## [EXERCISE PROMPT]
Return the tail of the records exactly, starting from the line containing "HC Tyr54 nestles" and ending with the final line.
• • • •
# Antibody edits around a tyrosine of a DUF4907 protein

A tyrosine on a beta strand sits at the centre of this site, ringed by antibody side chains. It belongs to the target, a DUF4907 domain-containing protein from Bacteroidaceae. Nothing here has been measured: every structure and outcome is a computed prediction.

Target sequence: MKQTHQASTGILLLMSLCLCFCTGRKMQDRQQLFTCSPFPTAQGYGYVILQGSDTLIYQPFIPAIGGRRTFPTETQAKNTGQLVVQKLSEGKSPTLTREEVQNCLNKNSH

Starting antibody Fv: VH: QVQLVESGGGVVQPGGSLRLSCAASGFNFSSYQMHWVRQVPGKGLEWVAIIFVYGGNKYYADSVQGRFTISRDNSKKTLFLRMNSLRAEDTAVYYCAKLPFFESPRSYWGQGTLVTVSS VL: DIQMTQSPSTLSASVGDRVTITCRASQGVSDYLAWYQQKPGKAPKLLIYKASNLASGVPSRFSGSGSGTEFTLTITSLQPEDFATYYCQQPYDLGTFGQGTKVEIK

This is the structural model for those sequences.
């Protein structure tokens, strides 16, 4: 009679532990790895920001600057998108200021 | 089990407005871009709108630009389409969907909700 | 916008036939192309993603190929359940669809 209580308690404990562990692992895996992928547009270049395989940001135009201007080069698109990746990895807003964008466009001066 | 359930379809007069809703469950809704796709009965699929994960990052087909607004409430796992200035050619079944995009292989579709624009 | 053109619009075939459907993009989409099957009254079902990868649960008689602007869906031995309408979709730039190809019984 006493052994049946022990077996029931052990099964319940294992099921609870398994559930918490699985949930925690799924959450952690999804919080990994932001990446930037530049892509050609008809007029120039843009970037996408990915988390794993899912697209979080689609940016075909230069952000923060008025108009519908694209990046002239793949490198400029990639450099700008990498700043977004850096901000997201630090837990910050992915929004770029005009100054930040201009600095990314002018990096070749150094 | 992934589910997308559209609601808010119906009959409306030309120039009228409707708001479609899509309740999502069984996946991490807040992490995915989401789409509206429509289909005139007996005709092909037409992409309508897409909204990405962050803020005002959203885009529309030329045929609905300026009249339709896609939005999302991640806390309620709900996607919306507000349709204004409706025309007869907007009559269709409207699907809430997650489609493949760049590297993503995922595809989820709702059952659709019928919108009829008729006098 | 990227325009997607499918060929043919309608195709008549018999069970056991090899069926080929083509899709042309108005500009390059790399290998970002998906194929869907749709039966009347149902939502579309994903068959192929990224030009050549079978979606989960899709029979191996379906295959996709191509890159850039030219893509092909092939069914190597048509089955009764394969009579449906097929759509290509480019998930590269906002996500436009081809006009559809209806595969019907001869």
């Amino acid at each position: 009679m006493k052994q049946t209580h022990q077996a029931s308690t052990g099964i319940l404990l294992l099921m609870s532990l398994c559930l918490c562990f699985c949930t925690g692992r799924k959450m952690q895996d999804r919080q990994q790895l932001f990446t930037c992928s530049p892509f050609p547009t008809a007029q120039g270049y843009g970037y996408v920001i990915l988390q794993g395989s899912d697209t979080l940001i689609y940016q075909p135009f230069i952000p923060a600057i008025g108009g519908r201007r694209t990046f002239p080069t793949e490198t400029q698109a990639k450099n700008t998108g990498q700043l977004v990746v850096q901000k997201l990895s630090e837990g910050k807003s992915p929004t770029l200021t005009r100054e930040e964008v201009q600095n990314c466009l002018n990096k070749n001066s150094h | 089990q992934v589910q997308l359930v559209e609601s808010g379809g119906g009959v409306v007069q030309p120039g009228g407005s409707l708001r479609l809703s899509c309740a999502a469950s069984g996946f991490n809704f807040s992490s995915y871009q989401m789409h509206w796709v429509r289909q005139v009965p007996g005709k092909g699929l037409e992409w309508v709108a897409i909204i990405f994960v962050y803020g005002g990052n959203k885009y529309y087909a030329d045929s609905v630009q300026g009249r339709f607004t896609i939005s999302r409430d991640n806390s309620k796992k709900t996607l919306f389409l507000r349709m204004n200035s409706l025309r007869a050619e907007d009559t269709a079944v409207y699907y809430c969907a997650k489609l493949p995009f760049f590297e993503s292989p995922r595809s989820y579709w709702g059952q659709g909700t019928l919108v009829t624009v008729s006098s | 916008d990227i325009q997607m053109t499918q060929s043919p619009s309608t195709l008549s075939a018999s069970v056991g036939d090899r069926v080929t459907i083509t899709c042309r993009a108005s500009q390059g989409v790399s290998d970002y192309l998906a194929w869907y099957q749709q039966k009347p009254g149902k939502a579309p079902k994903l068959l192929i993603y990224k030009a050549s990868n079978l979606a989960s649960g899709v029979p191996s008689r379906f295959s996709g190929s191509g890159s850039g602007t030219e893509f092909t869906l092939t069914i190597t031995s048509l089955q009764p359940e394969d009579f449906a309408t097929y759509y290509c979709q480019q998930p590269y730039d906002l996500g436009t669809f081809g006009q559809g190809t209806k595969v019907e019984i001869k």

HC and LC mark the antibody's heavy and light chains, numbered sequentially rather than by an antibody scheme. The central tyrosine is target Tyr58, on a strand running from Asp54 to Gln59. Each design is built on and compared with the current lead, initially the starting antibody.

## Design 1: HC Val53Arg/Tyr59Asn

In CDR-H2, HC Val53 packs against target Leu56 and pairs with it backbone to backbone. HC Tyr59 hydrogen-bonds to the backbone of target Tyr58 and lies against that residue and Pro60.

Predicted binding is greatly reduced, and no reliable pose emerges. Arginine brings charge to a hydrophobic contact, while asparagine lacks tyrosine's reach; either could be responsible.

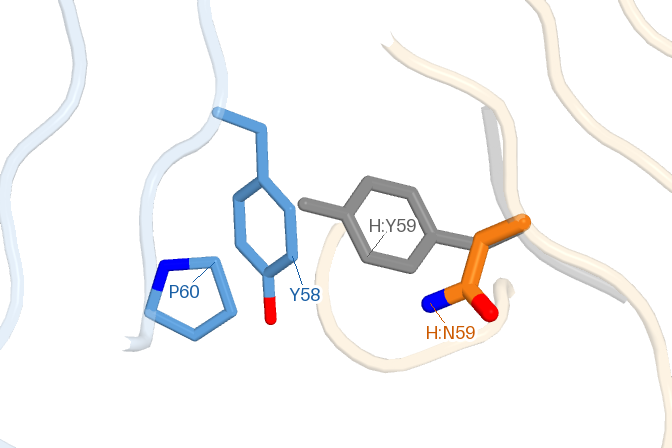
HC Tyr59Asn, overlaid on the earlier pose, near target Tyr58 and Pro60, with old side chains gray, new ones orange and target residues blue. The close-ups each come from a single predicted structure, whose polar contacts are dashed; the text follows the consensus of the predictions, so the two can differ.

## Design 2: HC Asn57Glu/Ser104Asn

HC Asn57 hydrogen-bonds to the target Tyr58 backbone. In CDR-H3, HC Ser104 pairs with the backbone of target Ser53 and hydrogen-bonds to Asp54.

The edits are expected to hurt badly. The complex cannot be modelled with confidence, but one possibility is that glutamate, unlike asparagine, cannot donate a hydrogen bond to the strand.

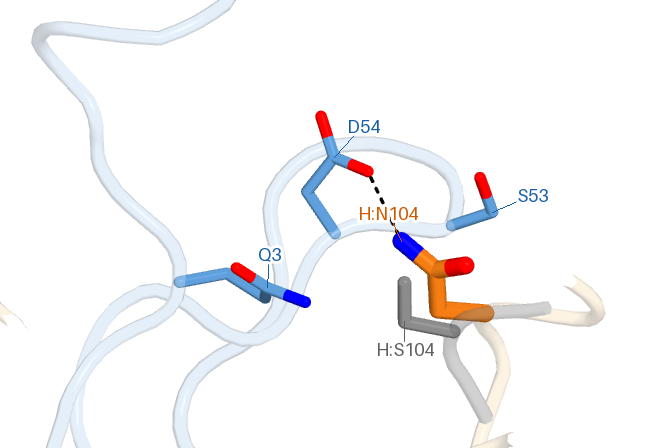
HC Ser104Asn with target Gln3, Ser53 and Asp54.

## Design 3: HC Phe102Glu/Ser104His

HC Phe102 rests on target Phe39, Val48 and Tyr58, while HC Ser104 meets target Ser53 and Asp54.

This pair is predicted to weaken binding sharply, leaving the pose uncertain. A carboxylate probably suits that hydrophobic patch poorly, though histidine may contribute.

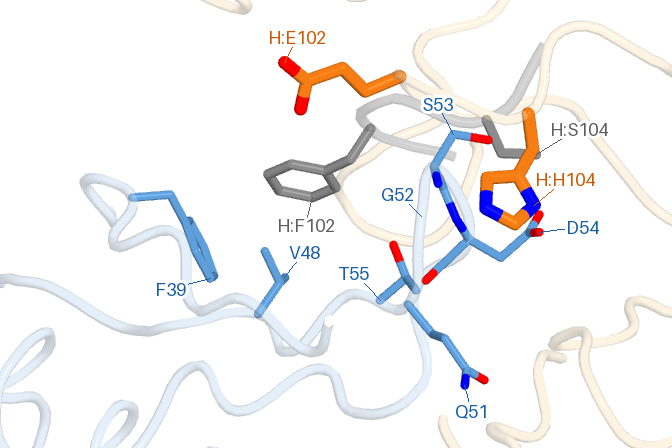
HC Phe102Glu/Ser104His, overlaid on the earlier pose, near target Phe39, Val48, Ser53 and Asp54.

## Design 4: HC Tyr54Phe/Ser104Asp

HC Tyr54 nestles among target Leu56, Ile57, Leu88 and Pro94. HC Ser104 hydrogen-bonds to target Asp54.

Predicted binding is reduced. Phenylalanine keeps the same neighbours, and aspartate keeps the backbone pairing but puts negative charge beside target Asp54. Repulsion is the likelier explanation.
• • • •
## [RESPONSE BELOW]
HC Tyr54 nestles among target Leu56, Ile57, Leu88 and Pro94. HC Ser104 hydrogen-bonds to target Asp54.

Predicted binding is reduced. Phenylalanine keeps the same neighbours, and aspartate keeps the backbone pairing but puts negative charge beside target Asp54. Repulsion is the likelier explanation.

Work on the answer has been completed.